Muerte con Pingüino

Título original:
Smert´ Postoronnego
(Смерть постороннего)

Autor:
Andréi Kurkov

Editorial:
Blackie Books

Número de páginas:
280

Año de publicación:
2018

 

 

Nacido cerca de Leningrado en 1961, comenzó a vivir en Kyiv dos años más tarde, cuando el nuevo trabajo de su padre llevó allí a la familia. Convenido de que tuvo una infancia feliz, ocupado con aficiones de lo más comunes, como coleccionar cactus, suele recordar en sus entrevistas que su primer poema fue dedicado a un hámster. Más concretamente, al superviviente de un trío de hámsteres que fue sufriendo muertes accidentales. Este último, musa primigenia del escritor ucraniano, terminaría por caerse de un balcón.

Si bien los animales están presentes a lo largo de toda su obra, y ya gozaba de cierto éxito en ventas, fue en 1997 cuando Muerte con Pingüino le haría saltar al mercado internacional. No sin antes haber sufrido todo tipo de rechazos no necesariamente corteses. Y es que la literatura de Kurkov no es muy ortodoxa. Su estilo es llano, de prosa sencilla pero punzante. Muerte con Pingüino nos narra en tercera persona la vida de Viktor, un año después de que decidiera adoptar a Misha, un pingüino proveniente del zoo.

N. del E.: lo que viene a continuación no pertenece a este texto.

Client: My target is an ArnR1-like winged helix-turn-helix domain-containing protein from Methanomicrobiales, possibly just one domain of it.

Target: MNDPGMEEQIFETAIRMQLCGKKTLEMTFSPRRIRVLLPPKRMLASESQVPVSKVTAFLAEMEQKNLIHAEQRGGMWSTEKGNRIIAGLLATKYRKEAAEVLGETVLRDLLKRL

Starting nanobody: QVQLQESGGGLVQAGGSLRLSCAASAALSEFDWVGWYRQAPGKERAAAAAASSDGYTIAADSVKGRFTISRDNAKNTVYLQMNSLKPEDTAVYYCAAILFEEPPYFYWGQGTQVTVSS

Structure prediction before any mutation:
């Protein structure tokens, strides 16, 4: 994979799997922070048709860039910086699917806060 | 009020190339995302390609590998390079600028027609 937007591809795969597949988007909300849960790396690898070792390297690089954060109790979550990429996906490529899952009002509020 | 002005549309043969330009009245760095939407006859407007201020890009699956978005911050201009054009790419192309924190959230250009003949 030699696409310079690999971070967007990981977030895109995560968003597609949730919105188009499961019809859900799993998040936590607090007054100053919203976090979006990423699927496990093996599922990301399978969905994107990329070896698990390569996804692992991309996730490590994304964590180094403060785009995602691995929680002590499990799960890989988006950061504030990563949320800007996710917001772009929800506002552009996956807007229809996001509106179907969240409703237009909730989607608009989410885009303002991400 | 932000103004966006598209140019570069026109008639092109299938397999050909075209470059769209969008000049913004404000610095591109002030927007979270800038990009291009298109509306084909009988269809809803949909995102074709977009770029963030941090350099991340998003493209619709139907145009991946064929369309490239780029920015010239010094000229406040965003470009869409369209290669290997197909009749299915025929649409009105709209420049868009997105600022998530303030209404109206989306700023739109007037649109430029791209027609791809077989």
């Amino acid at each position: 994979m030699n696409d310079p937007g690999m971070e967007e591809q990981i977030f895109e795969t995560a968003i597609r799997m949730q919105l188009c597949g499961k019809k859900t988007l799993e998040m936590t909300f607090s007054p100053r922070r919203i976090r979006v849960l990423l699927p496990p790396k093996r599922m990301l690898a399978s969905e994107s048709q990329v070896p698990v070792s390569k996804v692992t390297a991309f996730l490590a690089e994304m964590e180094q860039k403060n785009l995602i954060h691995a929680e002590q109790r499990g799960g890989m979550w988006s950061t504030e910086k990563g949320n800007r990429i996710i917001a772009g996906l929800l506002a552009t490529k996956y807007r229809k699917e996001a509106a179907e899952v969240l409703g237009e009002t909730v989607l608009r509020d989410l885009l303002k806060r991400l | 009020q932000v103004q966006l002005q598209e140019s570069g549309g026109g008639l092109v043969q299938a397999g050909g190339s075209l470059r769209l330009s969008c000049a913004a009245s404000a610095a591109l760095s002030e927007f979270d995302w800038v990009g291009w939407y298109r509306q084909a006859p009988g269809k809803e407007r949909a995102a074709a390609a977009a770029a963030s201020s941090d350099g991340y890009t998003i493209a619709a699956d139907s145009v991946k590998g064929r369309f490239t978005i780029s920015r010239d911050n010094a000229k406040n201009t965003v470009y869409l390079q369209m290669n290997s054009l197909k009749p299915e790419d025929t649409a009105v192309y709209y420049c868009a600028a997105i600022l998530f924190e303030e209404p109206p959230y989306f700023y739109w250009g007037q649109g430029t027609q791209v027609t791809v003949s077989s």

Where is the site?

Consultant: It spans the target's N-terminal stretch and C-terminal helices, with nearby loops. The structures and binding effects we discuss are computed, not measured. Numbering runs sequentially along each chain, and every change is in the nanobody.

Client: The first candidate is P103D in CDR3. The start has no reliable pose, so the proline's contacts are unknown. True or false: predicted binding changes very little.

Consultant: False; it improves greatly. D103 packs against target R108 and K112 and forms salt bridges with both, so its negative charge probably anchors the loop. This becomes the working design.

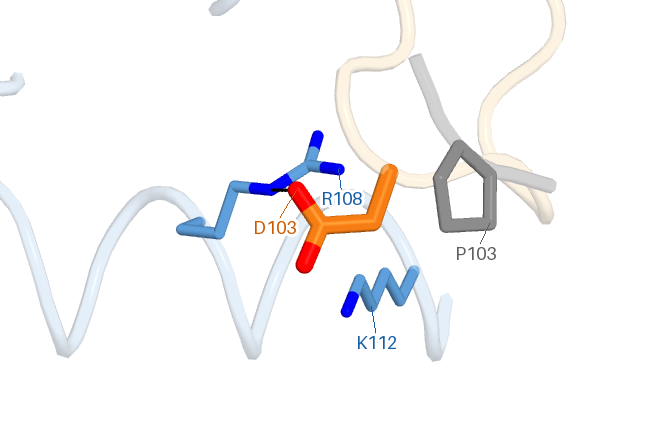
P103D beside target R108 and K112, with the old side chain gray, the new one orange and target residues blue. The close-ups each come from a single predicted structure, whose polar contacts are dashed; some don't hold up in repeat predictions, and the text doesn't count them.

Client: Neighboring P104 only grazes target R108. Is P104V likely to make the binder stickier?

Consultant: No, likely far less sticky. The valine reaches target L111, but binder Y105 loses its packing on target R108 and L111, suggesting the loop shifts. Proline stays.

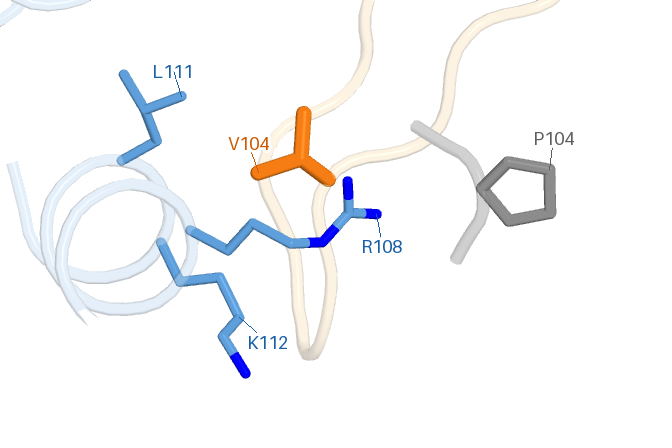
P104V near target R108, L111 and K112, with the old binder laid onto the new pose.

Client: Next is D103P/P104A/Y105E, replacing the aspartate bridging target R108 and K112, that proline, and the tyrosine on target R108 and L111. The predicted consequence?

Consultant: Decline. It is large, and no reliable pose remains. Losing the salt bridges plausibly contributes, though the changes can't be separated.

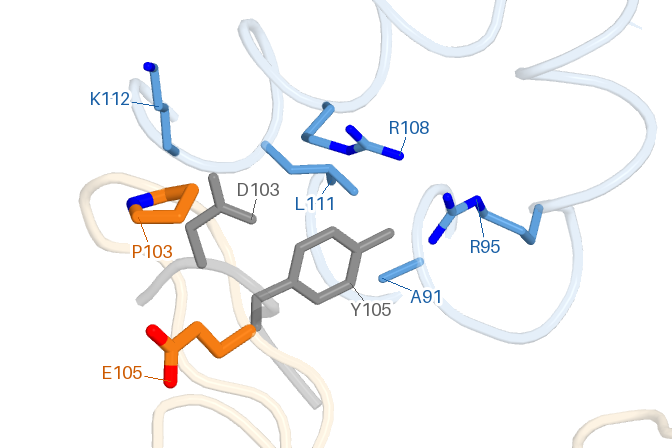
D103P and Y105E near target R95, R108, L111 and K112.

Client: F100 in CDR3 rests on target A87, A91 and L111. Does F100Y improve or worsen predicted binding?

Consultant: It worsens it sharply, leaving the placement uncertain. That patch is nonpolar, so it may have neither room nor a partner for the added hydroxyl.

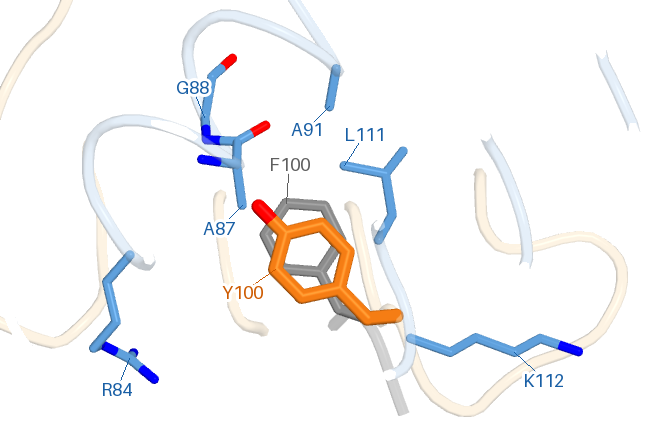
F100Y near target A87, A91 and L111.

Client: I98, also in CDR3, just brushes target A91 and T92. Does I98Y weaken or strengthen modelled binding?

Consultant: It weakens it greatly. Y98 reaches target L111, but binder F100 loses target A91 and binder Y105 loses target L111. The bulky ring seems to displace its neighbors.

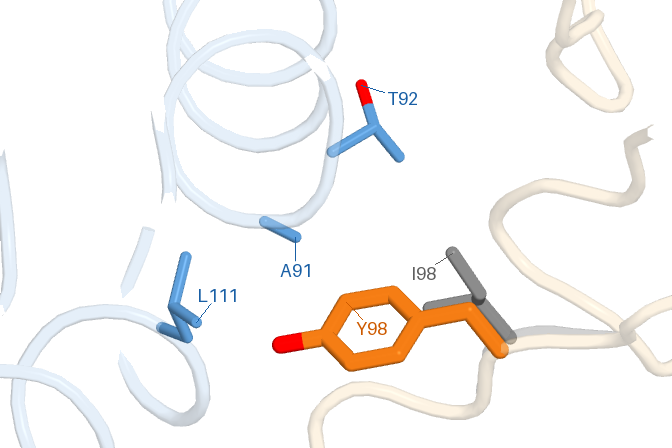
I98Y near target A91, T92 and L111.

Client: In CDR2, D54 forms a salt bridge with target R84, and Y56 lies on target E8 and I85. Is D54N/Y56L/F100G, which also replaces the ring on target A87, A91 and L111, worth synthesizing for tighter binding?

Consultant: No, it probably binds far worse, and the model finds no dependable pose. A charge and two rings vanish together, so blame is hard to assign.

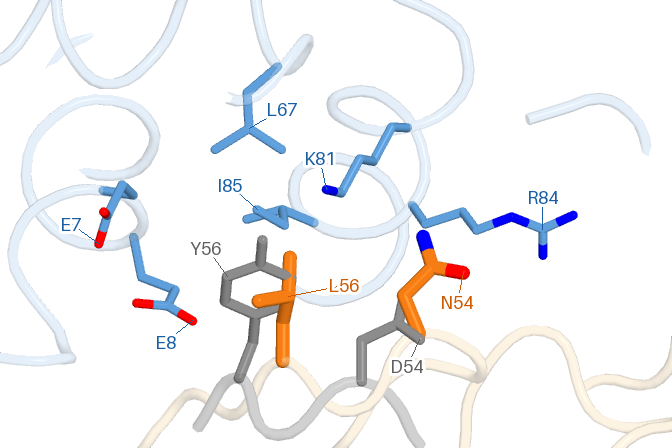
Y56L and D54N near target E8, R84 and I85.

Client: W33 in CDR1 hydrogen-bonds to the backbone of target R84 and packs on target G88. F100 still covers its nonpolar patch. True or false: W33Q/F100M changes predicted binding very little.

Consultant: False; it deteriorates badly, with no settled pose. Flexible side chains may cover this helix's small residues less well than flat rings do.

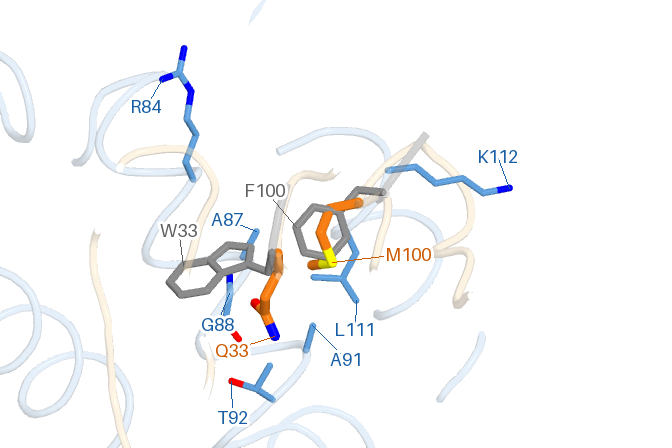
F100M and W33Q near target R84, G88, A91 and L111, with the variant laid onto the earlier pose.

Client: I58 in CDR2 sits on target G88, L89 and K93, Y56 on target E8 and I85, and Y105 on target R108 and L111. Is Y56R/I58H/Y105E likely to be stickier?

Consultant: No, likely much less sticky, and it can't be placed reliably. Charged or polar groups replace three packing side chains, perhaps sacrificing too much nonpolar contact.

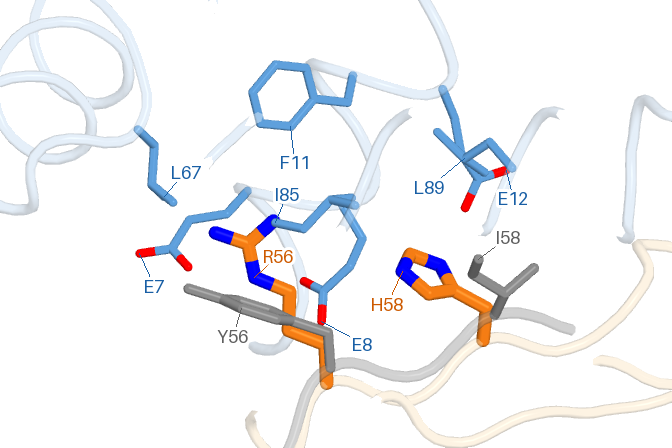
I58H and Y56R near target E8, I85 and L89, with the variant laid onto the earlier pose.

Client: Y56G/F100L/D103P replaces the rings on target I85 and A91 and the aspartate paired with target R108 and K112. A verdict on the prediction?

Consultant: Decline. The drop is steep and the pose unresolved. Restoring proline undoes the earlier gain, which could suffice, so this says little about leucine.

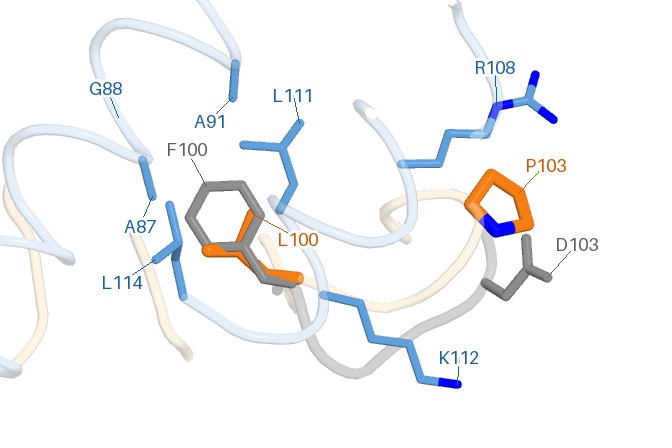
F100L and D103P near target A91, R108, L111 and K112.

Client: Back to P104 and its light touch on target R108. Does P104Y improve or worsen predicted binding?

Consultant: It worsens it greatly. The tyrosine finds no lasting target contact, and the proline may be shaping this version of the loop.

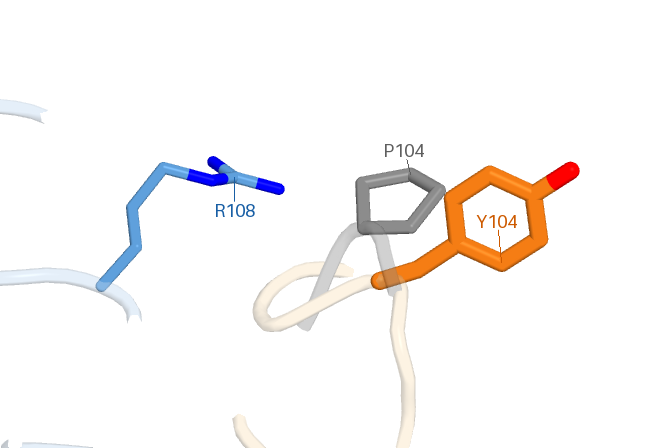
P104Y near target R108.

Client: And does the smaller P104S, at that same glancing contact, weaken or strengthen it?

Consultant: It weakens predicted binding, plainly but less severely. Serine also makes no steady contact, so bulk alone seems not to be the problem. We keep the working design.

Viktor es un escritor fracasado, que apenas logra terminar historias cortas, siempre persiguiendo una inspiración que parece huir de él. Vive solo con Misha, en Kyiv. Un afortunado día encuentra un buen trabajo en un periódico: se dedicará a escribir estelas. Parece tener un talento especial para ello, y además está suficientemente bien pagado, el único problema o detalle sin importancia es que las estelas son de gente que aún no ha muerto. Este aparente sinsentido y la evolución de su vida personal serán los misterios narrados por Kurkov, haciendo uso de capítulos muy breves, a menudo de dos o tres páginas.

Es una historia llena de los pesimismos y optimismos propios de una vida de baja estofa. Cercano a la novela negra, tiende más hacia un humor oscuro; sin cinismo o la intención de rozar el mal gusto lo más mínimo, simplemente es una comedia que surge de las dificultades simples y orgánicas de la vida. Es una sátira existencialista, que permanece en el plano realista de la historia por más absurdas que pudieran parecer determinadas situaciones.

Es verosímil porque el mundo del que nace la historia es más inverosímil. Nos sitúa en una Ucrania de los años noventa, que aún adolece de un sistema de corrupciones que impregna todo el ámbito social. Las reglas para sobrevivir y relacionarse distan mucho de las que, debido a la distancia en términos de espacio y tiempo, podemos conocer aquí y ahora. Viktor es por momentos un personaje tan entrañable como incomprensible. En ocasiones tanto el ritmo como las escenas parecen sacadas de una obra de teatro, lo que favorece la conexión entre personajes que, de otra forma, serían mundos inconexos formando un collage.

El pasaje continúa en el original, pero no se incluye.